Yes, dear readers, please remember that this is not some mysterious “convention” or, God forbid, a “party congress,” but a party conference!
North Korea was created as a classical Leninist party-state. The country is run by the Workers’ Party, a local version of a Leninist party, and most of its bureaucratic features emulate the now defunct Communist Party of the Soviet Union.
A Leninist party is a rigid hierarchical structure. All political decisions are made by the party committees, with the Central Committee and Politburo sitting at the very top of the power pyramid.
The higher-level party committee has absolute control of lower-level bodies, much like in an army where a divisional headquarters sends orders to headquarters of the subordinate brigades and battalions.
In real life the committees are self-appointed: the committee members (especially its top functionaries, euphemistically known under the humble name of “secretaries”) either decide themselves who will join them or obediently accept the candidates appointed by higher level committees.
On paper all those committees, including the almighty Central Committee, are elected bodies. In all communist countries from time to time gatherings of the supposedly elected representatives were arranged, and those gatherings “elected” the Central Committee members.
These meetings were vestiges of a much earlier stage in the history of world communism, a reminder of the times when communist parties were democratic.
Following the Soviet tradition ― Leninist parties in most communist countries merely copy and pasted the statute of the Soviet party ― there were two types of such gathering. One is called a “party congress” while another bears the name of a “party conference.”
Congresses are supposed to meet at regular intervals. For example, in North Korea the party statute stipulates that a party congress should be held every five years.
The conferences can be held between the party congresses whenever the leadership sees fit. Usually, a conference is seen as similar but slightly inferior to a full scale congress.
Theoretically, representatives at conferences/congresses are elected, but in real life they are appointed by the local party committees.

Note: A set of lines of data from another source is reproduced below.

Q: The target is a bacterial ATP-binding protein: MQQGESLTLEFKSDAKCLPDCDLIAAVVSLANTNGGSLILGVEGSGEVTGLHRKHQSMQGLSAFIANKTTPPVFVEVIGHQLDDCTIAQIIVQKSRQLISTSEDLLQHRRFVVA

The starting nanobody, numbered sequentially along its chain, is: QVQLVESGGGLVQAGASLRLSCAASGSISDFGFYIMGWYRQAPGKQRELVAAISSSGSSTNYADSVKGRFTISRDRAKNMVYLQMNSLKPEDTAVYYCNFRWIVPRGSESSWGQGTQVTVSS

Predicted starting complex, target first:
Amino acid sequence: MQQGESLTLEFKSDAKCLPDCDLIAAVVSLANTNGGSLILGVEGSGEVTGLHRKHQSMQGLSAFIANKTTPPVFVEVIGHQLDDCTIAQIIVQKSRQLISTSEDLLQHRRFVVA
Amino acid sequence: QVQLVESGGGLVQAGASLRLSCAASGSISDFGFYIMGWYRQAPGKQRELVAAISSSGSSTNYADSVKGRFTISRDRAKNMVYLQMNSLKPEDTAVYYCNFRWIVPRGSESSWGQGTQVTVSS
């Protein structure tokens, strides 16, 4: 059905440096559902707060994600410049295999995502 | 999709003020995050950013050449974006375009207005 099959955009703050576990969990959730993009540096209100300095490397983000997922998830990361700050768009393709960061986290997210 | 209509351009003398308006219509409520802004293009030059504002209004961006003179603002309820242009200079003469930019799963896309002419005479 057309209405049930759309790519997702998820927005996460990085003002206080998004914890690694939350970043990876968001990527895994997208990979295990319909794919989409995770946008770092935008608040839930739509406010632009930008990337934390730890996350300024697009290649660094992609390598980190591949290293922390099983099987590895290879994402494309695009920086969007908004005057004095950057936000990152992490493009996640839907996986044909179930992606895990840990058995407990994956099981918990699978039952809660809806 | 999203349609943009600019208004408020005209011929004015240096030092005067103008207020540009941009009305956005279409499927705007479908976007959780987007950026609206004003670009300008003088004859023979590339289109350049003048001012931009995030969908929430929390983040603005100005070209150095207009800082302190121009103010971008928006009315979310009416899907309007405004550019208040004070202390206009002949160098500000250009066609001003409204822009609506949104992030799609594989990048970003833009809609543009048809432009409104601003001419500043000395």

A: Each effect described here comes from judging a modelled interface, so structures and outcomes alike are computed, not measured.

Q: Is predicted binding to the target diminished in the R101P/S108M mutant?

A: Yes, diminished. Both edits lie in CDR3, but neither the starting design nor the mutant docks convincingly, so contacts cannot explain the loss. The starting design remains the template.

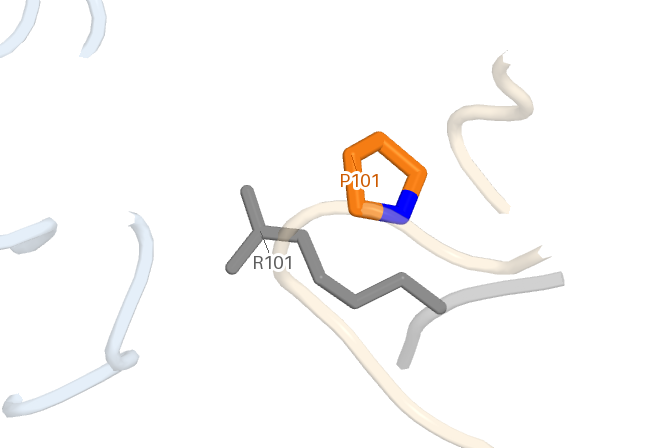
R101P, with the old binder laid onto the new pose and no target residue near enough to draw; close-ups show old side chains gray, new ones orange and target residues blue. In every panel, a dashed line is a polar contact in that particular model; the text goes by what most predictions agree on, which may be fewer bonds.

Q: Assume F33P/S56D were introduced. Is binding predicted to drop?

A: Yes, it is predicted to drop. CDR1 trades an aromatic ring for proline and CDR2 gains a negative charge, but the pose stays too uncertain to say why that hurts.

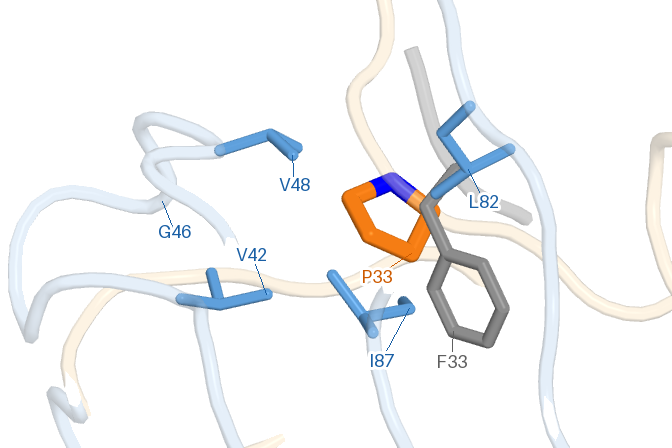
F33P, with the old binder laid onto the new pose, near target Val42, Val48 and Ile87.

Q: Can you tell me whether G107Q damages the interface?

During conference/congress proceedings, the representatives unanimously vote in the list of the Central Committee members which is drafted beforehand. No argument or discussion is tolerated, no consideration of alternative candidates is allowed.
This is how all decisions are made during these functions: representatives obediently vote for any resolutions and documents which are presented to them.
Apart from this show of “democracy” (almost comically shallow) those huge gatherings serve another purpose: those are the places where the most important public announcements are made.
The problem is that since long ago North Korea has demonstrated a peculiar unwillingness to keep up with this pseudo-democratic decorum.
While other ruling Communist parties staged shows at required intervals, in North Korea not a single party congress ever met in time, and the last congress took place in 1980. The last conference was even earlier, in 1966.
Therefore, the decision to hold the conference is an unusual one. Last time, in 1980, the Party Congress met to announce the anointment of Kim Jong-il as the successor to his father. Nowadays, it is almost universally expected that the conference will do the same in regard to his son.
But why did they decide to have a humbler conference, not a full-scale congress? It seems to be related to one North Korean peculiarity.
During a congress, lavish gifts are traditionally bestowed on people and officials, and now the North Korean state cannot afford such generosity.
Sufficient to remember, that back in the 1980s Kim Il-sung complained to Soviet and Chinese diplomats that he could not hold another congress due to a shortage of funds.
By now, all decisions which will be voted on by the conference have clearly been drafted, the representatives have been provided with their suits and bags, and the names of the new Central Committee members have also been decided.
The conferences and congresses are not places for discussions, but rather a place for show. Soon we will be treated with such a show.